Stteel foi detido enquanto cumpria plantão na Delegacia da PF no Aeroporto Internacional do Galeão, no Rio de Janeiro. As investigações apontam que ele fornecia informações sigilosas à facção, que atua, entre outros crimes, no tráfico internacional de armas e drogas e na corrupção de agentes públicos.
Em seu perfil no Instagram, o delegado se apresenta também como pós-graduado e professor de Direito Constitucional. Ele revelou, em uma das publicações, ter recebido uma moção de congratulações e aplausos da Câmara Municipal de Nilópolis, na Baixada Fluminense. Na ocasião, os vereadores o parabenizaram "pelo excelente trabalho em reconhecimento ao seu compromisso e dedicação na condução das atividades de segurança, fiscalização e combate ao crime no âmbito aeroportuário".

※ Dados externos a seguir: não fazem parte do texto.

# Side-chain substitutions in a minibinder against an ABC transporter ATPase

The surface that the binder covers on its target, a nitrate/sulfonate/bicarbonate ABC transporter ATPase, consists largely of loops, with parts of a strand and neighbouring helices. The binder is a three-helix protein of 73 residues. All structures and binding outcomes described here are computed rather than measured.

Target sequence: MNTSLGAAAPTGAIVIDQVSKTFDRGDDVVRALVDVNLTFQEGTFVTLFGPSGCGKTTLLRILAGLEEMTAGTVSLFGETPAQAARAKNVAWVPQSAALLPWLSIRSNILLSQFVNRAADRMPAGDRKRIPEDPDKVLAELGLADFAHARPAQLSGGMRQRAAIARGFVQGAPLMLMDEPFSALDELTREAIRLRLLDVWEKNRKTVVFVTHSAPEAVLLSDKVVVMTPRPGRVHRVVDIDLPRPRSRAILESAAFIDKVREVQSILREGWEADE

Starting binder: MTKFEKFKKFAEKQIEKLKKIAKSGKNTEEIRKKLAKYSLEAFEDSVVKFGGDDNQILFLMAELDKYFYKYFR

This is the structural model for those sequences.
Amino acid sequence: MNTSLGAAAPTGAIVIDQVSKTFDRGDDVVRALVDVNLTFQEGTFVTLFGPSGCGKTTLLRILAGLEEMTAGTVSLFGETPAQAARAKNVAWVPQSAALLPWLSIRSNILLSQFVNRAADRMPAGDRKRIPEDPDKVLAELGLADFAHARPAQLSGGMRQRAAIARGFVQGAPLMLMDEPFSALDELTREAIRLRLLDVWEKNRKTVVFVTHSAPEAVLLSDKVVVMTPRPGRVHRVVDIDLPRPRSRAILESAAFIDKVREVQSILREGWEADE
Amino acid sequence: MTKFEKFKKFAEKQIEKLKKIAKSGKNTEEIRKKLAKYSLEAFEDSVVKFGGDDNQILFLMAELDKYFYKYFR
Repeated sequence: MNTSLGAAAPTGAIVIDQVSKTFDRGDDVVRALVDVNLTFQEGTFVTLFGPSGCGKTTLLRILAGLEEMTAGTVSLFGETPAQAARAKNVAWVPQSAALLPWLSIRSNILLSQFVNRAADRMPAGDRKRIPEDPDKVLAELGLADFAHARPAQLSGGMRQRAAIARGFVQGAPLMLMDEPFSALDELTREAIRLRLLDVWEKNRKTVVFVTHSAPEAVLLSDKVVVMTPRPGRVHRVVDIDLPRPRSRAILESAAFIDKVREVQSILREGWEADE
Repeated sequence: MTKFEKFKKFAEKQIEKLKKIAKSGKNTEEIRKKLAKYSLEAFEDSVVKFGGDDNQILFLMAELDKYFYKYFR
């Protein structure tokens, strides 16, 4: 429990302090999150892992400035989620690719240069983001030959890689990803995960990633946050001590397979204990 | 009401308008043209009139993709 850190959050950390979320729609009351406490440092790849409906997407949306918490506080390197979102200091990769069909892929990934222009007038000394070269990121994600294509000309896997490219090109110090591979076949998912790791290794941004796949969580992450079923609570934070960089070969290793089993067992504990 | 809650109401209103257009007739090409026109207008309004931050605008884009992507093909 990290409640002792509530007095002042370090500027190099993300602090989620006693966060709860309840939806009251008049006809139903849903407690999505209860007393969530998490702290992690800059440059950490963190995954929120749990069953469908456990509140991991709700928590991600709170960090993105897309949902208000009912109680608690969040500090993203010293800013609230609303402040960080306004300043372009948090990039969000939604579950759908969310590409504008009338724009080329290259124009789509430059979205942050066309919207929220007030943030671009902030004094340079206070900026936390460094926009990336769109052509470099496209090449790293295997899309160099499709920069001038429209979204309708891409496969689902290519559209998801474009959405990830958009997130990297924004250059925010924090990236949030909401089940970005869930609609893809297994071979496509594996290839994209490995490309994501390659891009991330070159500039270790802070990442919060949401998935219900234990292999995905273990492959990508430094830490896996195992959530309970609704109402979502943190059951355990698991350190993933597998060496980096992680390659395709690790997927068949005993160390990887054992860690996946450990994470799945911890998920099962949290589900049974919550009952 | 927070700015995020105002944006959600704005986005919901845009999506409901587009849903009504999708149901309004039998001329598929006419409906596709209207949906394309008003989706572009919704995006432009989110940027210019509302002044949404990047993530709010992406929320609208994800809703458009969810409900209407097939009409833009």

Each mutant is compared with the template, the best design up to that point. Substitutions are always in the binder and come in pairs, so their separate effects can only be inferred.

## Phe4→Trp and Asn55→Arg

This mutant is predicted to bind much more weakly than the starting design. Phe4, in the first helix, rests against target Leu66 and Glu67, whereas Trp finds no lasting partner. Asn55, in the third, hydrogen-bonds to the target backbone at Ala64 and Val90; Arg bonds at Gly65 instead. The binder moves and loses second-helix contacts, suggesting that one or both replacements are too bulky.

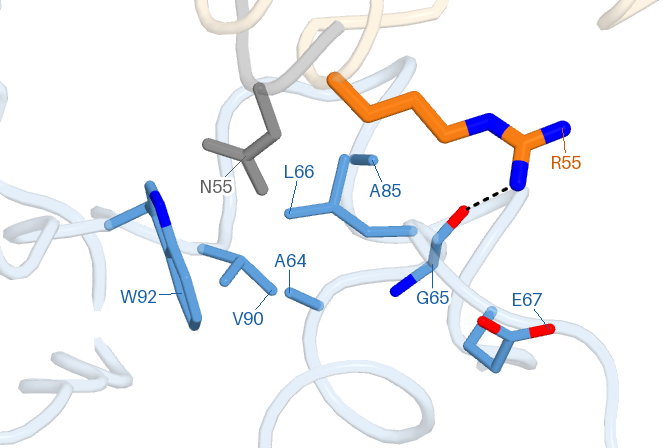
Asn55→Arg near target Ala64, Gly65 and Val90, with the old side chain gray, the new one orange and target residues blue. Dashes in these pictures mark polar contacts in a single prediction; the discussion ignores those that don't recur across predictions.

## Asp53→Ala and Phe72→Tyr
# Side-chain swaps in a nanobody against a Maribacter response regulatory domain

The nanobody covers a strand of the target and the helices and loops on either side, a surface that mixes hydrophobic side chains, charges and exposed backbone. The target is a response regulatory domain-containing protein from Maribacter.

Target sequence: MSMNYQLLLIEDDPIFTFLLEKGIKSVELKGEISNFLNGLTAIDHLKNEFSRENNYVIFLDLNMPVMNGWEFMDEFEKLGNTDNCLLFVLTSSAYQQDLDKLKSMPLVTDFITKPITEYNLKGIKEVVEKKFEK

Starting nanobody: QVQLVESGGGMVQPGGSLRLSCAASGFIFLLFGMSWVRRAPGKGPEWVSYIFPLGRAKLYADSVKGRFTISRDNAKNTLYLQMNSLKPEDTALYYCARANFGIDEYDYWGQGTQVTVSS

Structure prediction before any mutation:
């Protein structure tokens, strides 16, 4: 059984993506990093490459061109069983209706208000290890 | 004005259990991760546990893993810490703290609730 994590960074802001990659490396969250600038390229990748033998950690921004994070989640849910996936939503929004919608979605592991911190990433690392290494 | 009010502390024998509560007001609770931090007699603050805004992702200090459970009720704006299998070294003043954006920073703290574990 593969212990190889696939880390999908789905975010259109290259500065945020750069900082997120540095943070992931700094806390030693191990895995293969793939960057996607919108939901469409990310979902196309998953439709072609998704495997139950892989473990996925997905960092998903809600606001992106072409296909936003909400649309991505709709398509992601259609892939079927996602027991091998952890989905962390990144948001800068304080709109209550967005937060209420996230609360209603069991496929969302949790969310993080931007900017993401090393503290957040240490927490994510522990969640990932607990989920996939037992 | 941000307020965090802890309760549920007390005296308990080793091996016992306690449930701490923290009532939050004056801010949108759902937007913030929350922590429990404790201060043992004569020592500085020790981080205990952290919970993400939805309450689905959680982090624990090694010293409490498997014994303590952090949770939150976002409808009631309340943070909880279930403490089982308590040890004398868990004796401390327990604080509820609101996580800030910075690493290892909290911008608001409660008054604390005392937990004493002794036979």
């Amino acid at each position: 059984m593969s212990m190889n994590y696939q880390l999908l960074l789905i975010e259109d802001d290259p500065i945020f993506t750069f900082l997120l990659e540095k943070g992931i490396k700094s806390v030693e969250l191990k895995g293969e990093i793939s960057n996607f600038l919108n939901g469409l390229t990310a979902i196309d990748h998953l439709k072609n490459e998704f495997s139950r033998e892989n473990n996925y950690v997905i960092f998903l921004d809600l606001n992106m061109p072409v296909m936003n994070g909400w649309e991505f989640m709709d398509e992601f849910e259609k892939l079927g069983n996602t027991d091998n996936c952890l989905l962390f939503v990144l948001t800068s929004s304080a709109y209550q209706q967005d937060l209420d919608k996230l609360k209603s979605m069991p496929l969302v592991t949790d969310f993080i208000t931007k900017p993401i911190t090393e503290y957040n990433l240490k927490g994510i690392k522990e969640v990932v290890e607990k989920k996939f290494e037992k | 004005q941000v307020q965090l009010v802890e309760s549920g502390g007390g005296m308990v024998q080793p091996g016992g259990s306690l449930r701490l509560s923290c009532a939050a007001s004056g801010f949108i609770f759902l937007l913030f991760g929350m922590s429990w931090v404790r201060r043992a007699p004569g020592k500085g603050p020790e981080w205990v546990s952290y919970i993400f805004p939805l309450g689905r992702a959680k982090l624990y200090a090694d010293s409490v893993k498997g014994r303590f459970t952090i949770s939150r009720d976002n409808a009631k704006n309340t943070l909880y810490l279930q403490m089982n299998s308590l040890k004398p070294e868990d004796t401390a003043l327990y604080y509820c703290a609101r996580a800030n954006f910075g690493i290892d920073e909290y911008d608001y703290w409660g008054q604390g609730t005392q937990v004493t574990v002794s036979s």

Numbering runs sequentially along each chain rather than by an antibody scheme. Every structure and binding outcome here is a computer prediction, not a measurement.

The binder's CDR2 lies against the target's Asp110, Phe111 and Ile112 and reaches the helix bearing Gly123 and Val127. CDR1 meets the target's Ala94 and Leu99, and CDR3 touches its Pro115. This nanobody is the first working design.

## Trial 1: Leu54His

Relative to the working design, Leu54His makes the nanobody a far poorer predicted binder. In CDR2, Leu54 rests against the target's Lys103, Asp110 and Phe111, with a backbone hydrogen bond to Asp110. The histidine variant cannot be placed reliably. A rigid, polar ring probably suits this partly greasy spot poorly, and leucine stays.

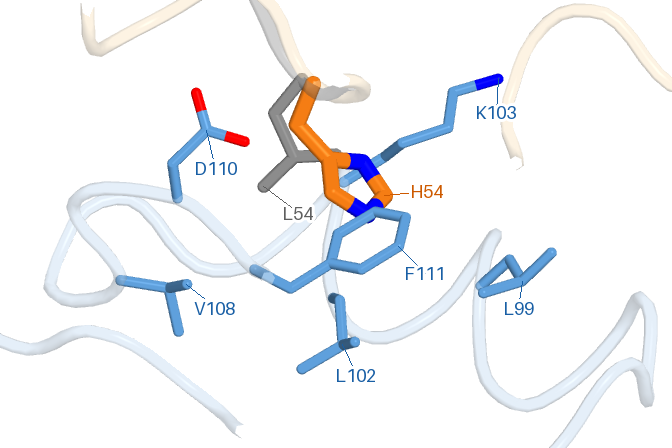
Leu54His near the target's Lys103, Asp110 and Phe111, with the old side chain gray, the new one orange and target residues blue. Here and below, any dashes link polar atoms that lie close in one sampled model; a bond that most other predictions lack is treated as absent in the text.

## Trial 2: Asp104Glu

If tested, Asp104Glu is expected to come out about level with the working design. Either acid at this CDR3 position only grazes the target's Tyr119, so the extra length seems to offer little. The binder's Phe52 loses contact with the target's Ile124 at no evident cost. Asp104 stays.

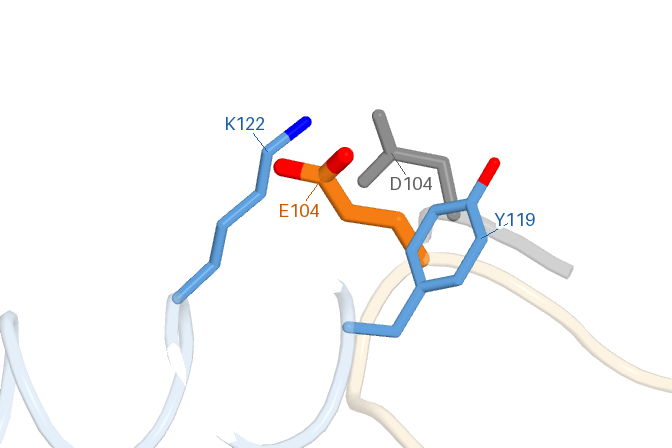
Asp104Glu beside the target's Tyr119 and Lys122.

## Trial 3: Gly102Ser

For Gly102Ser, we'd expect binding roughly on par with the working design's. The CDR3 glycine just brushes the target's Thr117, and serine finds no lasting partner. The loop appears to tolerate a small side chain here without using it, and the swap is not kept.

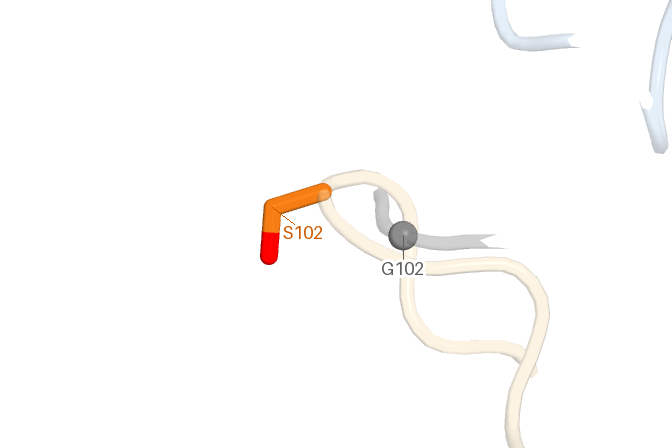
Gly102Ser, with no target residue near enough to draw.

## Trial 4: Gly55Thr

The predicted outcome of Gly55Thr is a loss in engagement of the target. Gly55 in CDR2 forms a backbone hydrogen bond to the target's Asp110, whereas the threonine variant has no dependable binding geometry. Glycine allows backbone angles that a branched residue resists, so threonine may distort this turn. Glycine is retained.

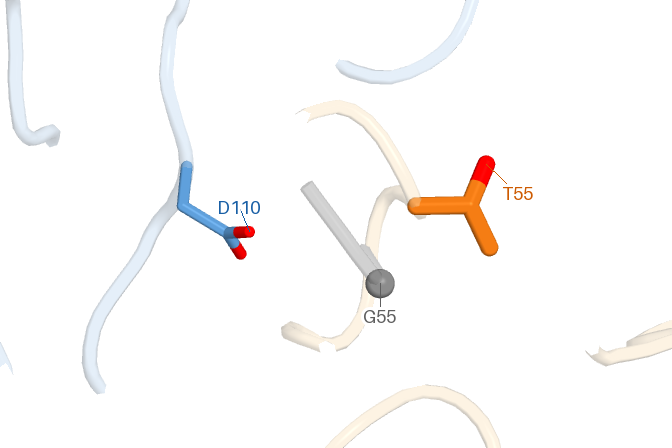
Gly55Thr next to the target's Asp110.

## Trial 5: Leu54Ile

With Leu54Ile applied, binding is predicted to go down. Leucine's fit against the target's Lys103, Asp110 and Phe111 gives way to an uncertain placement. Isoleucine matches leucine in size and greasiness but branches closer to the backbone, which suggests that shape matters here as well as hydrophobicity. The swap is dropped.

"A atuação do delegado tem sido fundamental para garantir a ordem, proteger os cidadãos e fortalecer o combate a ilícitos transnacionais, assegurando que o Aeroporto Internacional permaneça como um espaço seguro e eficiente para passageiros e trabalhadores", diz um trecho da moção.
Operação
A Operação Zargun cumpriu 18 mandados de prisão preventiva e 22 de busca e apreensão. Pelo menos 15 pessoas foram detidas, entre elas o deputado estadual Tiego Raimundo dos Santos Silva (ex-MDB), conhecido como TH Joias, apontado pela polícia como braço político do CV.
Conforme as investigações, TH Joias utilizava seu mandato para favorecer o crime organizado, intermediando a compra e a venda de drogas, fuzis e equipamentos antidrones destinados ao Complexo do Alemão, no Rio de Janeiro.
Outro detido foi identificado como Gabriel Dias de Oliveira, o Índio do Lixão. Apontado como traficante e tesoureiro do CV, ele seria responsável por movimentar, segundo a PF, R$ 120 milhões em cinco anos. Além disso, a polícia acredita que auxiliava na proteção de integrantes da quadrilha, pagando policiais para fazerem escolta do bando.